Where "Acetobacter" occurs in a line of the entries below, copy that line.

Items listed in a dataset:
==================================================

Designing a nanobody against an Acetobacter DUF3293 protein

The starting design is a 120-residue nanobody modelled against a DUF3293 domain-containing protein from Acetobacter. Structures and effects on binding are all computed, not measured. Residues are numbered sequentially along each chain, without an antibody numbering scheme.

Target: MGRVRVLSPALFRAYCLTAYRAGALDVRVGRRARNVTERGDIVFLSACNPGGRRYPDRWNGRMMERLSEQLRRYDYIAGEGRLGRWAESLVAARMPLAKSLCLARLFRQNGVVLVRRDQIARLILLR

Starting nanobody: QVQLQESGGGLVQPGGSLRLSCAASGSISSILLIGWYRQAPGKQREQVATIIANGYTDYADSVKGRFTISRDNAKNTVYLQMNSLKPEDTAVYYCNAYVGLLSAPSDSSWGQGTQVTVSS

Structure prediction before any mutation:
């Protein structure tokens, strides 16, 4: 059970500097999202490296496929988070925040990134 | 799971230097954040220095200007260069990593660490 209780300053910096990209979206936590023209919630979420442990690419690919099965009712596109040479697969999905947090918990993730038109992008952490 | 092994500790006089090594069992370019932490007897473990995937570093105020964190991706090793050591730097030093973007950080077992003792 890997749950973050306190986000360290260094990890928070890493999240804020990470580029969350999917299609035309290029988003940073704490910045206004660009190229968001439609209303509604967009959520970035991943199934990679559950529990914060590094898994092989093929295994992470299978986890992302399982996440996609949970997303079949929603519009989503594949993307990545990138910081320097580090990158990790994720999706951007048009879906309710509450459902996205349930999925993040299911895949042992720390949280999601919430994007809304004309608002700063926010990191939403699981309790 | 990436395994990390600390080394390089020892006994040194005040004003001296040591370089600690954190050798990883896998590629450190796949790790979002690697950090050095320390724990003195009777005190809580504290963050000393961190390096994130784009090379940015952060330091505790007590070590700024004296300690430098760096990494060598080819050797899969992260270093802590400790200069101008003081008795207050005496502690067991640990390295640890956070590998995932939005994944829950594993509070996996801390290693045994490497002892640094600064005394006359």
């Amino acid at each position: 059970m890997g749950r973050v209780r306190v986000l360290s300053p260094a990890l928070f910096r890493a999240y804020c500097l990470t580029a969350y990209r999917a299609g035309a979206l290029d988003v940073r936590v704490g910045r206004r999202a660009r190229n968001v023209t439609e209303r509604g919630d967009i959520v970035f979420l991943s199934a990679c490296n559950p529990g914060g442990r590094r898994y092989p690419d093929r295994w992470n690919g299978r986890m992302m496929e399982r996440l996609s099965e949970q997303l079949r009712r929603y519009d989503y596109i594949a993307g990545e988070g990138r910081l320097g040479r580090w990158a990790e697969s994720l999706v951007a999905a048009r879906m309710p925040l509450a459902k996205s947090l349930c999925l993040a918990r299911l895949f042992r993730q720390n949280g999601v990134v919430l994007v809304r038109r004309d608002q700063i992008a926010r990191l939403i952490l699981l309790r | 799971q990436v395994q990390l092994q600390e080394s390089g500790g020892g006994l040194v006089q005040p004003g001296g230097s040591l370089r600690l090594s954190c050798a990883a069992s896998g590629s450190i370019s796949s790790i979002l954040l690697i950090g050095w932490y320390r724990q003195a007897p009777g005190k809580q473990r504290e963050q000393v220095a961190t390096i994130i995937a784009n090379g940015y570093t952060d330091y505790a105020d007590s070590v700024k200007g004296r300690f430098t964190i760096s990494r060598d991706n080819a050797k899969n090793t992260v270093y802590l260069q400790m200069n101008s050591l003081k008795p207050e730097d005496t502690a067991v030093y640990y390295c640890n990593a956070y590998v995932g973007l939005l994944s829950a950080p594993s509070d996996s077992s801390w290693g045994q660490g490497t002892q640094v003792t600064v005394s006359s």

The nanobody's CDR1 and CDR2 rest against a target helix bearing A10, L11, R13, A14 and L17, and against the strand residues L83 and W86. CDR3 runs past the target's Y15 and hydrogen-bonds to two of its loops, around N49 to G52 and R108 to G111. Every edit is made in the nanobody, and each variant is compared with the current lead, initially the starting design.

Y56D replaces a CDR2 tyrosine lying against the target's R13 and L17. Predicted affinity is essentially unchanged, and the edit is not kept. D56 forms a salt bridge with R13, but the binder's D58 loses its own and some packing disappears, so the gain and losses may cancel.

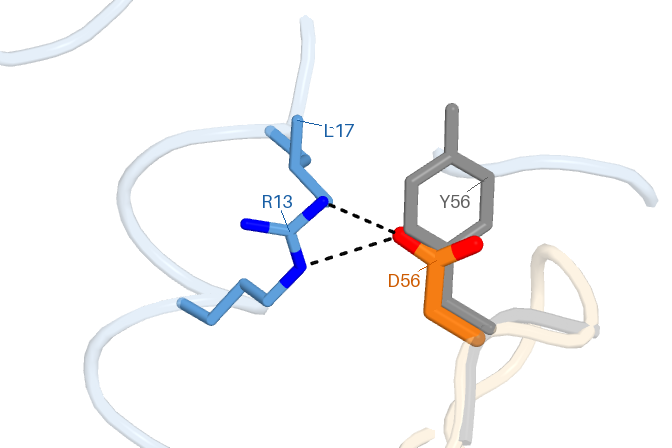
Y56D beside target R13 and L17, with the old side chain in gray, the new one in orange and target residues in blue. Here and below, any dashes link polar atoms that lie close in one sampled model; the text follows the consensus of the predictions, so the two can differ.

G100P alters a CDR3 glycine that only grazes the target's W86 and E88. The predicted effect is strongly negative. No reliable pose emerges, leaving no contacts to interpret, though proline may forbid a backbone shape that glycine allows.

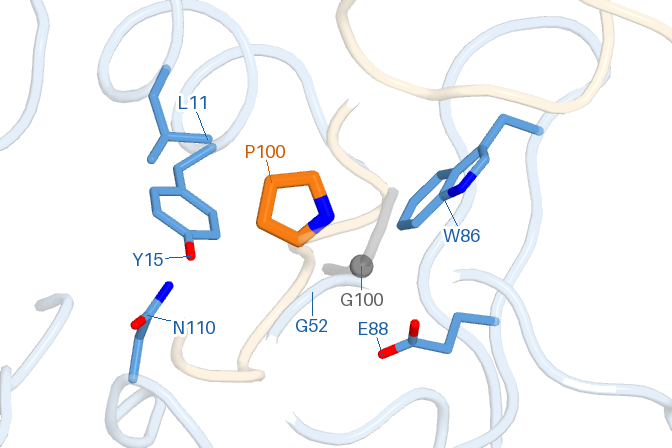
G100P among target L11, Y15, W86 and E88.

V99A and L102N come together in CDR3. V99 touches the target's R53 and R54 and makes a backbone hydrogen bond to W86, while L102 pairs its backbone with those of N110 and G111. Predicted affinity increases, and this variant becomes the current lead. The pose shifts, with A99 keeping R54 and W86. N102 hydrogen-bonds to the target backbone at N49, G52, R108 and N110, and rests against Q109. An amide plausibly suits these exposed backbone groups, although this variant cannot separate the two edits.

==================================================

*Response for this exercise*
Designing a nanobody against an Acetobacter DUF3293 protein
The starting design is a 120-residue nanobody modelled against a DUF3293 domain-containing protein from Acetobacter. Structures and effects on binding are all computed, not measured. Residues are numbered sequentially along each chain, without an antibody numbering scheme.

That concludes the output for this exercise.